La civilización del espectáculo, titula Vargas Llosa su último libro, palinodia de la contemporaneidad. Pero, ciertamente, estos tiempos y las circunstancias que él lancea son hechos que se han quedado obvios y mostrencos varias décadas atrás. Lo pertinente hoy no sería tanto referirse a la civilización del espectáculo y su filosofía revenida como al espectáculo de la civilización. O, lo que es lo mismo, a la civilización transformada en el mayor espectáculo.

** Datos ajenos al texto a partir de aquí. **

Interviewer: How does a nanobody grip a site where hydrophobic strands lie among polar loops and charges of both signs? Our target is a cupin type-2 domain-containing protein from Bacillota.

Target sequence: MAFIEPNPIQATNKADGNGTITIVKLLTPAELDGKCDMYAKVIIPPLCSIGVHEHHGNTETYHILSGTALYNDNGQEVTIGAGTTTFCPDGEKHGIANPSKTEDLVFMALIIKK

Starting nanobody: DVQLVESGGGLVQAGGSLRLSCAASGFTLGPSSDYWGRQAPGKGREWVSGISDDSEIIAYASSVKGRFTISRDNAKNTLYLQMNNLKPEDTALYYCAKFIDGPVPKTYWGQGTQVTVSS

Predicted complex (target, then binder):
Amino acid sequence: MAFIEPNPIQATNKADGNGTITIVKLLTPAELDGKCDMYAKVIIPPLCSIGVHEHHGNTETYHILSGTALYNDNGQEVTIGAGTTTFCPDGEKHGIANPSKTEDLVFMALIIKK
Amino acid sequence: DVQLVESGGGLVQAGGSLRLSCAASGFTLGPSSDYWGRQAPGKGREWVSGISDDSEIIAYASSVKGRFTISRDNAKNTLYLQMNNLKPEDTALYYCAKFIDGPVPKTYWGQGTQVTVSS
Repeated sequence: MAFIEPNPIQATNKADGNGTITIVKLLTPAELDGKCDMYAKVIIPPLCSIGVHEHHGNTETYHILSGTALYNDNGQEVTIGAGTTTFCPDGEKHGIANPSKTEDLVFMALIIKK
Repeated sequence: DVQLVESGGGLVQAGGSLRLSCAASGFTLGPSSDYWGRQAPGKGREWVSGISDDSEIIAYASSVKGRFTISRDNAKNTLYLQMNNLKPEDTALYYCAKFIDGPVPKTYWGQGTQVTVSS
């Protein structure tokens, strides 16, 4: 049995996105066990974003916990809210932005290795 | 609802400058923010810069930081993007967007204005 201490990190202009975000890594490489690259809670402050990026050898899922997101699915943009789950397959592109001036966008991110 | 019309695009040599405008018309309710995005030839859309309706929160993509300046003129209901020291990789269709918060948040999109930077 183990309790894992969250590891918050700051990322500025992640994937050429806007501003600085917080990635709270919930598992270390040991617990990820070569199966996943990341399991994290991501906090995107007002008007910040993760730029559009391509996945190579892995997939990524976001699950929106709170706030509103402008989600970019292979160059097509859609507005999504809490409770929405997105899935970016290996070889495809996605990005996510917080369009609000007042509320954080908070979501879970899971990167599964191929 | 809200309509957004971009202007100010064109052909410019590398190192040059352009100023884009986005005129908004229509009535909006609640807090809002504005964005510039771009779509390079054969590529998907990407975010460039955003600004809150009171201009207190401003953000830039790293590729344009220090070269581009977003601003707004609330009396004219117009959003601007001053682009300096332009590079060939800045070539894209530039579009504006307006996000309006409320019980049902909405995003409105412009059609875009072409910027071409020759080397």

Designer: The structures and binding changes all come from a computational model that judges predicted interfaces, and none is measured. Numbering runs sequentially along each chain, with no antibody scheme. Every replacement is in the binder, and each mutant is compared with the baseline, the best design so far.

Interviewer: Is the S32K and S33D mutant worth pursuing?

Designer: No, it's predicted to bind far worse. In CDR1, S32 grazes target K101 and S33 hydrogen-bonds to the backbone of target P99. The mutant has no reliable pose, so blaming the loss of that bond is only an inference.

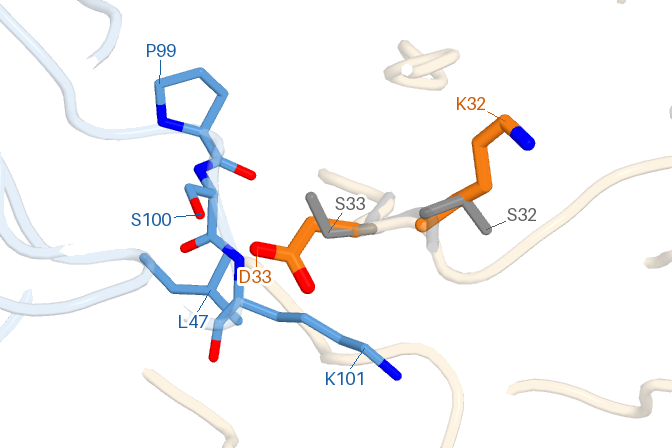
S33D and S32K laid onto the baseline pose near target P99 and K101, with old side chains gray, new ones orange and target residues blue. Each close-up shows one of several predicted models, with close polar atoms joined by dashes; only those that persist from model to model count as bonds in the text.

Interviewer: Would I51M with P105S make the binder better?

En 1843 publicó Joseph Proudhon su Filosofía de la miseria para que Carlos Marx, iracundo y sarcástico le respondiera cuatro años más tarde con su volumen La miseria de la filosofía. Se trataba, en suma, de que mientras Proudhon, apoyado en los trabajos de Ricardo, no veía otra cosa en los miserables que un destino excrementicio y sin salvación, Marx se empeñaba en distinguir entre ese abono la potencia y la esperanza de la revolución. Los pobres no lo serían para siempre y cada vez más sino que el mismo fermento de su masa daría en un movimiento mefítico que enfermaría al poderoso e invertiría saludablemente el orden social.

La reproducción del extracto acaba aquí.